6. Why are there two pathways for activating complement?
7. What is the point of using proteolytic cleavage to activate complement? Why not just have the molecules made in their active form?
8. Why does blood pressure fall during septic shock?
9. Why are antibiotics (chemicals that kill bacteria) ineffective after a certain point in the course of septic shock, even though the causative bacterium is susceptible to them? Make an educated guess as to why so many anticytokine therapeutic agents fail.
10. What kinds of evasive action could a bacterium take to prevent it from being killed by a phagocyte? (Hint: Consider the steps in the killing process.)
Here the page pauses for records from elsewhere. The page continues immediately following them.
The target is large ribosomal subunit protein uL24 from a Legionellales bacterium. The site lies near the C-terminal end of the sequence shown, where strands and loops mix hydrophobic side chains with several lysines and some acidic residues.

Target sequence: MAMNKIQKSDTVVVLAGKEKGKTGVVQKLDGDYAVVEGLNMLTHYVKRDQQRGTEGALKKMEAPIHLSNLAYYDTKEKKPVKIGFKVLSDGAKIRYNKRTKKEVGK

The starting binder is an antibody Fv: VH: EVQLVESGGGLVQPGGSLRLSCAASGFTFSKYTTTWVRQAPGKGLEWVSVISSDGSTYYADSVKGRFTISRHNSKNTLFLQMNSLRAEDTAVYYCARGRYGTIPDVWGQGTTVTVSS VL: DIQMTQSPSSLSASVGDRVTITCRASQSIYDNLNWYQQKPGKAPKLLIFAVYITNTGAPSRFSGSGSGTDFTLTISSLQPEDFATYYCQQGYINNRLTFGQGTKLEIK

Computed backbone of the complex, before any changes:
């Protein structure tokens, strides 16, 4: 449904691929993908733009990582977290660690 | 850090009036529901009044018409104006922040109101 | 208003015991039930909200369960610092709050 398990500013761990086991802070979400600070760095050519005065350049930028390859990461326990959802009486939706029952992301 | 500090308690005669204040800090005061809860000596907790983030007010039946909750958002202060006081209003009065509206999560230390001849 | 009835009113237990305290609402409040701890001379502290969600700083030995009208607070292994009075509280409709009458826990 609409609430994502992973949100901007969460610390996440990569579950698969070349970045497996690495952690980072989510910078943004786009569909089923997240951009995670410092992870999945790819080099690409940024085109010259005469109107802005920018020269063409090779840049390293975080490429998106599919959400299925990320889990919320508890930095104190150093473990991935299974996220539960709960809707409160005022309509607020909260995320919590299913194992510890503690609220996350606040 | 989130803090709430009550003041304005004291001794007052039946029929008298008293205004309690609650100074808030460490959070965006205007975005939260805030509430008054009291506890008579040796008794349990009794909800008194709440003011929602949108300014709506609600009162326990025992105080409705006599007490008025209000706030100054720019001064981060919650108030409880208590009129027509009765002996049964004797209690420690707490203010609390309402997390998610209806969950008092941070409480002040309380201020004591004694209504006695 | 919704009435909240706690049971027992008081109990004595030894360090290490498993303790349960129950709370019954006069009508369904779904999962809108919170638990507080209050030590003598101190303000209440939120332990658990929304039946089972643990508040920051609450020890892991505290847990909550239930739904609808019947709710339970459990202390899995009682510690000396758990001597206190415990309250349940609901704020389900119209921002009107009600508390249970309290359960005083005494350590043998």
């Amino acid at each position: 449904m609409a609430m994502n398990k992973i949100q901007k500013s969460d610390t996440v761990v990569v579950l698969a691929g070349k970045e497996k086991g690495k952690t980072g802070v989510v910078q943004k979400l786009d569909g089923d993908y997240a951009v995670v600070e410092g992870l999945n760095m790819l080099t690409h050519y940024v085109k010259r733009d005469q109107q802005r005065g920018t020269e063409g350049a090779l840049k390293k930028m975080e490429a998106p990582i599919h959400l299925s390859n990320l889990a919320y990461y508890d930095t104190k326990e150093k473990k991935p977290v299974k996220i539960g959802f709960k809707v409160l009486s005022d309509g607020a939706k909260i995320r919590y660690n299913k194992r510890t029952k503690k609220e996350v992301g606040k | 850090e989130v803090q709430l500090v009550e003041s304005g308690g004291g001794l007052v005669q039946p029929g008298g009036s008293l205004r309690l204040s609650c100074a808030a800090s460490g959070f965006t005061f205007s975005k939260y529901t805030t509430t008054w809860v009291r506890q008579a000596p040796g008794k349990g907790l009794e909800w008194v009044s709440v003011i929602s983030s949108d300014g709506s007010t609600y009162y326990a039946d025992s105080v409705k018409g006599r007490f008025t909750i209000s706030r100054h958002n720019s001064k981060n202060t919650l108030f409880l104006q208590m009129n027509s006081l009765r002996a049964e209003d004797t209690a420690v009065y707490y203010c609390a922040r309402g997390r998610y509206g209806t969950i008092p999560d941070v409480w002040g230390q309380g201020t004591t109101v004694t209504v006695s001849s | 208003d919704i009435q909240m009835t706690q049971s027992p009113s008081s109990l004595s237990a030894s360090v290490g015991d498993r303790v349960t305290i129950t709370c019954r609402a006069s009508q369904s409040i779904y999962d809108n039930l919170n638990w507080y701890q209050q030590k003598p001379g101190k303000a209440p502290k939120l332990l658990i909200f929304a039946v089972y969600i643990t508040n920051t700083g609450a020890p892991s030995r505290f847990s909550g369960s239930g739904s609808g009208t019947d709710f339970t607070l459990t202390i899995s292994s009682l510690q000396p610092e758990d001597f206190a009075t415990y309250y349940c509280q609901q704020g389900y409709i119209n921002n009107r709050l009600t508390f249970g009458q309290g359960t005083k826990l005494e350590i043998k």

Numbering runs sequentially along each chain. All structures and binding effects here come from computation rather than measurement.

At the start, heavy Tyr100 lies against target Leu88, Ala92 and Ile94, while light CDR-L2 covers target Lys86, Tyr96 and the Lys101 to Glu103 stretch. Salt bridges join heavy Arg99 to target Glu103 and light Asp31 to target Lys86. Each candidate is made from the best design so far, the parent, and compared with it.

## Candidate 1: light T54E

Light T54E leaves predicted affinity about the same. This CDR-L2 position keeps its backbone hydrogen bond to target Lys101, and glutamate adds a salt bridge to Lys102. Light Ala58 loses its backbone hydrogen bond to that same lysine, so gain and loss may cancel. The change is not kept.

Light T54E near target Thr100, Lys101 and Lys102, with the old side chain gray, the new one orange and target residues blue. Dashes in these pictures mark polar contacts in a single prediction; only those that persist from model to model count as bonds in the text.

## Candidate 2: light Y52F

11. Why do neutrophils circulate in blood? Why not have them migrate permanently into tissue, as macrophages do?
12. Inflammation near the skin is characterized by redness and swelling. What causes these symptoms?
13. What is the primary function of Toll-like receptors and NOD proteins? Where are they located? How do they stimulate immune responses?
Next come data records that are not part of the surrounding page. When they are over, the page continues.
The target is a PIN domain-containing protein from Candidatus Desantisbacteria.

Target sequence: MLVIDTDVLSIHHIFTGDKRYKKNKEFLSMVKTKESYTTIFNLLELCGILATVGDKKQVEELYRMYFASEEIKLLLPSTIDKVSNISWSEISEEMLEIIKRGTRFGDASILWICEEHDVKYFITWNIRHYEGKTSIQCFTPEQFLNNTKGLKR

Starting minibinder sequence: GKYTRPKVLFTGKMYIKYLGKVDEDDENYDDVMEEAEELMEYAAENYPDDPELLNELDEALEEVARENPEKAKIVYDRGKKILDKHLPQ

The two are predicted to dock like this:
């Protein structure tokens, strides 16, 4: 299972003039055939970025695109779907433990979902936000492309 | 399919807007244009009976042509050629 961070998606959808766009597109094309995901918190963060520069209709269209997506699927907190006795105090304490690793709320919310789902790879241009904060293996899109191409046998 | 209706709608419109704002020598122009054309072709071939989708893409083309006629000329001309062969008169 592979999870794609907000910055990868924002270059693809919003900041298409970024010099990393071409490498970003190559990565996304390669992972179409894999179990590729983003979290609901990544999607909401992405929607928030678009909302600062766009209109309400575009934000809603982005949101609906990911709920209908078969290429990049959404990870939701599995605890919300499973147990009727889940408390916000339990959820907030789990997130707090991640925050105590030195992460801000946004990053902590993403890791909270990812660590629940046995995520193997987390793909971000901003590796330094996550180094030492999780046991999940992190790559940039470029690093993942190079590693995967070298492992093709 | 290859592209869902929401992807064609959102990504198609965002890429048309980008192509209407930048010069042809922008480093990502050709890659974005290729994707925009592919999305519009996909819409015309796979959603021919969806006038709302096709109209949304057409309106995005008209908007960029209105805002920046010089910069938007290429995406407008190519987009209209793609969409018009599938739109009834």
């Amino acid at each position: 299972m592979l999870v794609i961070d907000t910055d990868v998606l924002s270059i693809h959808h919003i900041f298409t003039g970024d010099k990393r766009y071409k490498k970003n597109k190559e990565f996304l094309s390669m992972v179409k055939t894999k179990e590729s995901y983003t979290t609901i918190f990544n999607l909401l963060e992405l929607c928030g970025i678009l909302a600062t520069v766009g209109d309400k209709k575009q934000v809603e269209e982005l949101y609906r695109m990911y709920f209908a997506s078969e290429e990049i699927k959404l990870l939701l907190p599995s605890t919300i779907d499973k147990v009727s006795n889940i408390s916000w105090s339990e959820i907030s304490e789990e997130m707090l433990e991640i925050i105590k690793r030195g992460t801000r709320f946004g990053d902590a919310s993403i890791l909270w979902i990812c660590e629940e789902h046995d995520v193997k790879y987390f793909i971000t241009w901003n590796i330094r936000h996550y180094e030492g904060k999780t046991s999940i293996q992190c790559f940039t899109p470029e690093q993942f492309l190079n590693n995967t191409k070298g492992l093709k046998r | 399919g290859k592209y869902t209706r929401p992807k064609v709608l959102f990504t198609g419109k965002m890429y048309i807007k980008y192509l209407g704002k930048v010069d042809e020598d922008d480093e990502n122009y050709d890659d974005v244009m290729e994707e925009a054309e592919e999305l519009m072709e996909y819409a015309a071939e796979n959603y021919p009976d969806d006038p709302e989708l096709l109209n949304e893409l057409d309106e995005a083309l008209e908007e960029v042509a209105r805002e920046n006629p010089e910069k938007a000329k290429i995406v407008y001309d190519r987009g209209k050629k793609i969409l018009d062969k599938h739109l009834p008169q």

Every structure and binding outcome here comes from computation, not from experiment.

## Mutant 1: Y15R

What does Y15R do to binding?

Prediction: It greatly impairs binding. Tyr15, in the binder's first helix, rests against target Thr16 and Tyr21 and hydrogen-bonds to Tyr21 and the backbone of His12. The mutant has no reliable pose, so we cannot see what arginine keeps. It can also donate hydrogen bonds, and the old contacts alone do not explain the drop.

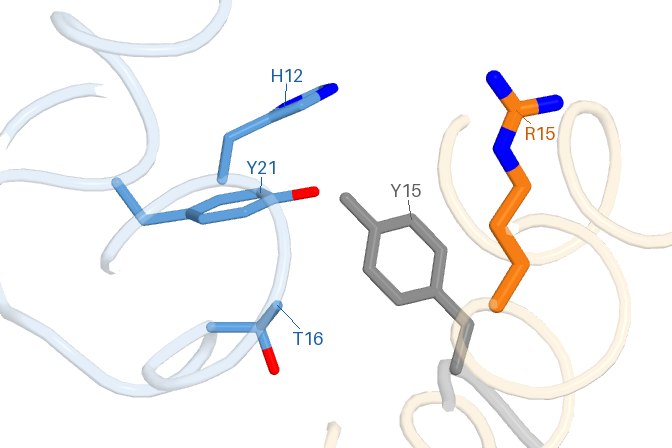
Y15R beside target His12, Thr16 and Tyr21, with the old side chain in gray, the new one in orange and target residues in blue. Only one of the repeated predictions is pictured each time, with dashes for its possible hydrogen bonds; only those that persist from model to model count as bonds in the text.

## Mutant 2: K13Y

14. What might happen to individuals with genetic defects in the following molecules?
a. C3
b. C5
c. Factor B
d. MBL
e. TLR4
f. transferrin
15. What possible advantages would there be for the intracellular Gram-positive pathogen Listeria monocytogenes to grow within the cytosol of a phagocytic cell? What possible advantages would there be for Salmonella Typhimurium to reside within its own phagosomes?
16. Name three different specific immune mechanisms that enhance a phagocyte’s ability to clear a pathogen from the body. How do they each work to help phagocytic clearing of the pathogen?
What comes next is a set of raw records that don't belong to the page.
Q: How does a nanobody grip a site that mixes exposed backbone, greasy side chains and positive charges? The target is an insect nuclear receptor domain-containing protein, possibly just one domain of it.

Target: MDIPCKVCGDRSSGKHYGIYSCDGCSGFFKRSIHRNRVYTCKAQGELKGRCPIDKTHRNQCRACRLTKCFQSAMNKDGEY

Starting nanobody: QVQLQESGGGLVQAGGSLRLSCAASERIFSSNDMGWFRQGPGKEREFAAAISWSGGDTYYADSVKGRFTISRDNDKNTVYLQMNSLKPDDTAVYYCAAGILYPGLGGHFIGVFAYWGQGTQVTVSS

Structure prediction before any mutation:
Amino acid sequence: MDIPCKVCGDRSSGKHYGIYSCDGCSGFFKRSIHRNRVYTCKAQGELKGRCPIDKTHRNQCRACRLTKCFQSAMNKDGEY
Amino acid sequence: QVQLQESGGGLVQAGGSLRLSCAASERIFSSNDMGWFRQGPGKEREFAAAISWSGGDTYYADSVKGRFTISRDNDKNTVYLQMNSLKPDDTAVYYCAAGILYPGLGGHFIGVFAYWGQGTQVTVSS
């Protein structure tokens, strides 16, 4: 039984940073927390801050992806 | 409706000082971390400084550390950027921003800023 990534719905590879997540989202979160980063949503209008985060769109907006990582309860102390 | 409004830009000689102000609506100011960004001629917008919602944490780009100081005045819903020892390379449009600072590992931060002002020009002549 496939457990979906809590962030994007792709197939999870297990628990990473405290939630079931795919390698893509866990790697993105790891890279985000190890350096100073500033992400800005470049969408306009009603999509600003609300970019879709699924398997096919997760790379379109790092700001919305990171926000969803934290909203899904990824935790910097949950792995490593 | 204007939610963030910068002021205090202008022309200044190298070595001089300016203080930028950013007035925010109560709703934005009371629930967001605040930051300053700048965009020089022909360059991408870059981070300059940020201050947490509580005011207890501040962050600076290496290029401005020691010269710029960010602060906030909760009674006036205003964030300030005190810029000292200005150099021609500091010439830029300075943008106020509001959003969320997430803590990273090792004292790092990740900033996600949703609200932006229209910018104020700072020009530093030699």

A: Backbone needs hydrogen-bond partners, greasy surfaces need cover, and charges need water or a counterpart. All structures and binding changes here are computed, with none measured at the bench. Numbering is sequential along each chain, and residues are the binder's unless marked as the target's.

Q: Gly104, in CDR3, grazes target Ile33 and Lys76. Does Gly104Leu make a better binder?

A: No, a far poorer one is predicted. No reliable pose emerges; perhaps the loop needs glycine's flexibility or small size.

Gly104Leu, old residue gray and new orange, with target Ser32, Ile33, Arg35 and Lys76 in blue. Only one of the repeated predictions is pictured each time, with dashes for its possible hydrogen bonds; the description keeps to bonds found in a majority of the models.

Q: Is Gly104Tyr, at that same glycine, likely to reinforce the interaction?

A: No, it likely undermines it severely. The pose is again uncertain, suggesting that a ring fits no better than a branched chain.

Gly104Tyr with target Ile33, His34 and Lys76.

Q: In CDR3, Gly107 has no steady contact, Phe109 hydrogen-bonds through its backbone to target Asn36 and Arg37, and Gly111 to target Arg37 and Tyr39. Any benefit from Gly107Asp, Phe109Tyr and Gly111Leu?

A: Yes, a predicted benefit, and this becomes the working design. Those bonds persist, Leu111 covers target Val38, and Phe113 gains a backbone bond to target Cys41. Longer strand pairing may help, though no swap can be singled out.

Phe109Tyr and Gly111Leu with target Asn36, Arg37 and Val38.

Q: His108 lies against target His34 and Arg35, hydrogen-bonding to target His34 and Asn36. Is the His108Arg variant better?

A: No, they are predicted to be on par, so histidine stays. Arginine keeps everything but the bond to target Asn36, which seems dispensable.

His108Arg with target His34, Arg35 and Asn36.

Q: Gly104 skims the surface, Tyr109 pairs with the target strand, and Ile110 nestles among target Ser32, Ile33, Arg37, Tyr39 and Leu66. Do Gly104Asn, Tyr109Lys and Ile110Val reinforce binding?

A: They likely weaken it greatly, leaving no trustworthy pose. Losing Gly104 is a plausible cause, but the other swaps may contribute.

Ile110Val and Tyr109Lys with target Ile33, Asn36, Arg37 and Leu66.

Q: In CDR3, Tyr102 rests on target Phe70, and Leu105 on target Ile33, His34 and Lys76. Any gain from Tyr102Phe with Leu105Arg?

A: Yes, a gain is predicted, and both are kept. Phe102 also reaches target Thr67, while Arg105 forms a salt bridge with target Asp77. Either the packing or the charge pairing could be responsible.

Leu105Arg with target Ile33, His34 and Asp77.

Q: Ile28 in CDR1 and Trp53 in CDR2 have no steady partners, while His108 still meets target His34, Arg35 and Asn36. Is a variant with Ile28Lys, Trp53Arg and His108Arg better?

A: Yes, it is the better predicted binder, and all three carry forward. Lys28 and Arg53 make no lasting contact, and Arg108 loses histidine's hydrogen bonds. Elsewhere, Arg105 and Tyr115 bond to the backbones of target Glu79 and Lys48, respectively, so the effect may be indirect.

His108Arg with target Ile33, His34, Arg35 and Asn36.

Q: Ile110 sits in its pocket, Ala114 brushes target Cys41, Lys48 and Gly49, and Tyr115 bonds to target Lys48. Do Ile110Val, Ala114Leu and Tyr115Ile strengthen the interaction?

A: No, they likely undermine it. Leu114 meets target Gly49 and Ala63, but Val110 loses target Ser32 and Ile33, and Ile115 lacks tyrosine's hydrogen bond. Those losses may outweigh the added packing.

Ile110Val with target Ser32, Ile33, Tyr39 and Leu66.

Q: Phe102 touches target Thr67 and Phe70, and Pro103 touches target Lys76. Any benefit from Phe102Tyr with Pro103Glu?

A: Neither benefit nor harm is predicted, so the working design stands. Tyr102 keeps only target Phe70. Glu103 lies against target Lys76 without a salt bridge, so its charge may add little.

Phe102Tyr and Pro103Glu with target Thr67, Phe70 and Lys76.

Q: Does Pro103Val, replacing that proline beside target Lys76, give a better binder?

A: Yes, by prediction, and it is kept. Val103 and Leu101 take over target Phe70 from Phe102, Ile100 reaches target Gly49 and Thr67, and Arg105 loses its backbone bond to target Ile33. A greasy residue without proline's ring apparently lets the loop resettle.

17. What are the two primary functions of the lymphatic system?
18. NK cells play important functions in the innate immune response. Provide an explanation for each of the following statements:
a. NK cells kill infected host cells nonspecifically, but not randomly.
b. NK cells can recognize infected cells directly and indirectly.
c. NK cells are similar to, but differ from, CTLs.
Comic Relief
19. How would you attract the attention of a good-looking phagocyte?
20. How would you describe a macrophage that is wearing sunglasses and a camera?